La compareciente defendió además que en su etapa al frente del departamento no tuvo constancia de irregularidades y sostuvo que la actuación del Gobierno de Navarra se desarrolló “al amparo de la ley”. Recordó que han pasado 11 años desde que dejó el Ejecutivo y que su memoria sobre algunos detalles concretos es limitada.
Contexto del caso
La comparecencia se enmarca en la comisión de investigación abierta por el Parlamento de Navarra sobre licitaciones y adjudicaciones públicas, ampliada tras el informe de la UCO que sitúa el origen de la presunta trama en torno a Mina Muga. Durante el debate, varios portavoces discutieron sobre el alcance real de la encomienda de gestión y sobre si la tramitación posterior confirma o no las sospechas de fraccionamiento competencial que más tarde han sido cuestionadas en sede judicial.
Cierre político
Goicoechea cerró su intervención reiterando que no tuvo una implicación personal en la fase que conecta Mina Muga con la investigación por presunta corrupción.
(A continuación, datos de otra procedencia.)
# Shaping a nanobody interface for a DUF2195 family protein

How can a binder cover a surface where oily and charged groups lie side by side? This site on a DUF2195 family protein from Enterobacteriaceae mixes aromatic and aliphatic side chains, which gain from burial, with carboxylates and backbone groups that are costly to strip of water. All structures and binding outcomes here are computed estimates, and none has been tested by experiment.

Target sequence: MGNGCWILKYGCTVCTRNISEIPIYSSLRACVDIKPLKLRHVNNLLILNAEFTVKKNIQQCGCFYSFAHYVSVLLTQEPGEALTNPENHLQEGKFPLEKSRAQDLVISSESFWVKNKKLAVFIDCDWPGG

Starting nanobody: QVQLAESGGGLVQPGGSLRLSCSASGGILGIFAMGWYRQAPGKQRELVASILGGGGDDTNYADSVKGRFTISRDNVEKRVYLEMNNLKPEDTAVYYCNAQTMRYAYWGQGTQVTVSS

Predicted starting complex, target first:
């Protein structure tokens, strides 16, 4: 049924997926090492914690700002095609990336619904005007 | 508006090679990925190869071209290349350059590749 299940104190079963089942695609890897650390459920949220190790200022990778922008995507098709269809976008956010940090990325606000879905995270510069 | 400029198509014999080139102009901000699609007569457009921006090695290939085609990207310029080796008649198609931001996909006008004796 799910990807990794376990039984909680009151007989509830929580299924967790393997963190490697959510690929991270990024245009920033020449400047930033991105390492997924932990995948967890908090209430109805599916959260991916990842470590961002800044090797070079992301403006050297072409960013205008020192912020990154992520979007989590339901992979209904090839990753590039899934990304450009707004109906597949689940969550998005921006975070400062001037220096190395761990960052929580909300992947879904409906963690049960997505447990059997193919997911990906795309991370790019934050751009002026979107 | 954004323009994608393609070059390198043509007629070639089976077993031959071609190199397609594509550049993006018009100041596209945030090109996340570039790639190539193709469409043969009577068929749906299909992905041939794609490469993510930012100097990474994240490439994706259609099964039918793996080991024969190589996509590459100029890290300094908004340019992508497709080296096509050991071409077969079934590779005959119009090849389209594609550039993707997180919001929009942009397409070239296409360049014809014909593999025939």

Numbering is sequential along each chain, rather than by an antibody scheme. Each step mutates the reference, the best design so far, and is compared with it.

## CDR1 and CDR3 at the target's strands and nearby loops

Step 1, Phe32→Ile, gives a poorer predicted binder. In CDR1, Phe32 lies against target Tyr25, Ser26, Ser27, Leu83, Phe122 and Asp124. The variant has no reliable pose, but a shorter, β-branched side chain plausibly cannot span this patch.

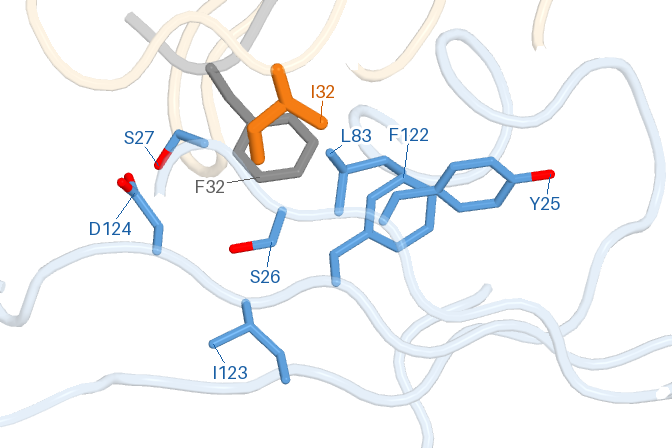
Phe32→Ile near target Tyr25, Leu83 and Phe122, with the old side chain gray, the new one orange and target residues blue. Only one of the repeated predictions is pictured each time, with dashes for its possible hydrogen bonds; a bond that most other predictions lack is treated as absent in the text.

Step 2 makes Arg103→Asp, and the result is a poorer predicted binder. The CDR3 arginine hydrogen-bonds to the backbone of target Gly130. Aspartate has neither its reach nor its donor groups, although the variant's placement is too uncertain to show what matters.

Tras ella, algunos grupos le agradecieron su comparecencia, mientras otros criticaron el uso político de la comisión y el hecho de que se intentara vincular su etapa de gobierno con hechos posteriores a su salida del cargo.
La comisión de 2014 que derivó en el 'marzazo'
Goicoechea recordó que ya pasó por una comisión de investigación en el Parlamento de Navarra y admitió que volver a comparecer le resultó “muy duro” (la investigación creada en 2014, que estuvo a punto de hacer caer al gabinete de Yolanda Barcina-operación frustrada por Ferraz en el denominado 'marzazo'). “Aquello fue muy duro y lo que sí agradezco es las personas que públicamente desde este arco parlamentario pidieron disculpas públicas, como el señor Lizarbe, que siempre se lo he agradecido, cuando dijo que se me hizo un daño innecesario”, señaló. Añadió que la situación le provocó “un pequeño revolcón” al regresar a la Cámara.
La exconsejera reconoció además que no ha seguido en detalle la actual comisión porque “hay veces que me me enfado demasiado y tengo demasiadas ocupaciones”, aunque sí dijo estar al tanto de algunas informaciones publicadas en los últimos días. “Desde luego que muchas de las cosas que he oído y he visto estos días en los medios de comunicación sí que me parece que tienen un calado grave”, afirmó.
Y remató con una reflexión de fuerte carga política: “Si a mí me pintaron cinco veces mi casa, me colgaban carteles, me llamaban con algunos calificativos muy duros, si algunas de las cosas que yo he oído en esta comisión que se han hecho, las hubiéramos hecho nosotros, no sé qué hubiera pasado”.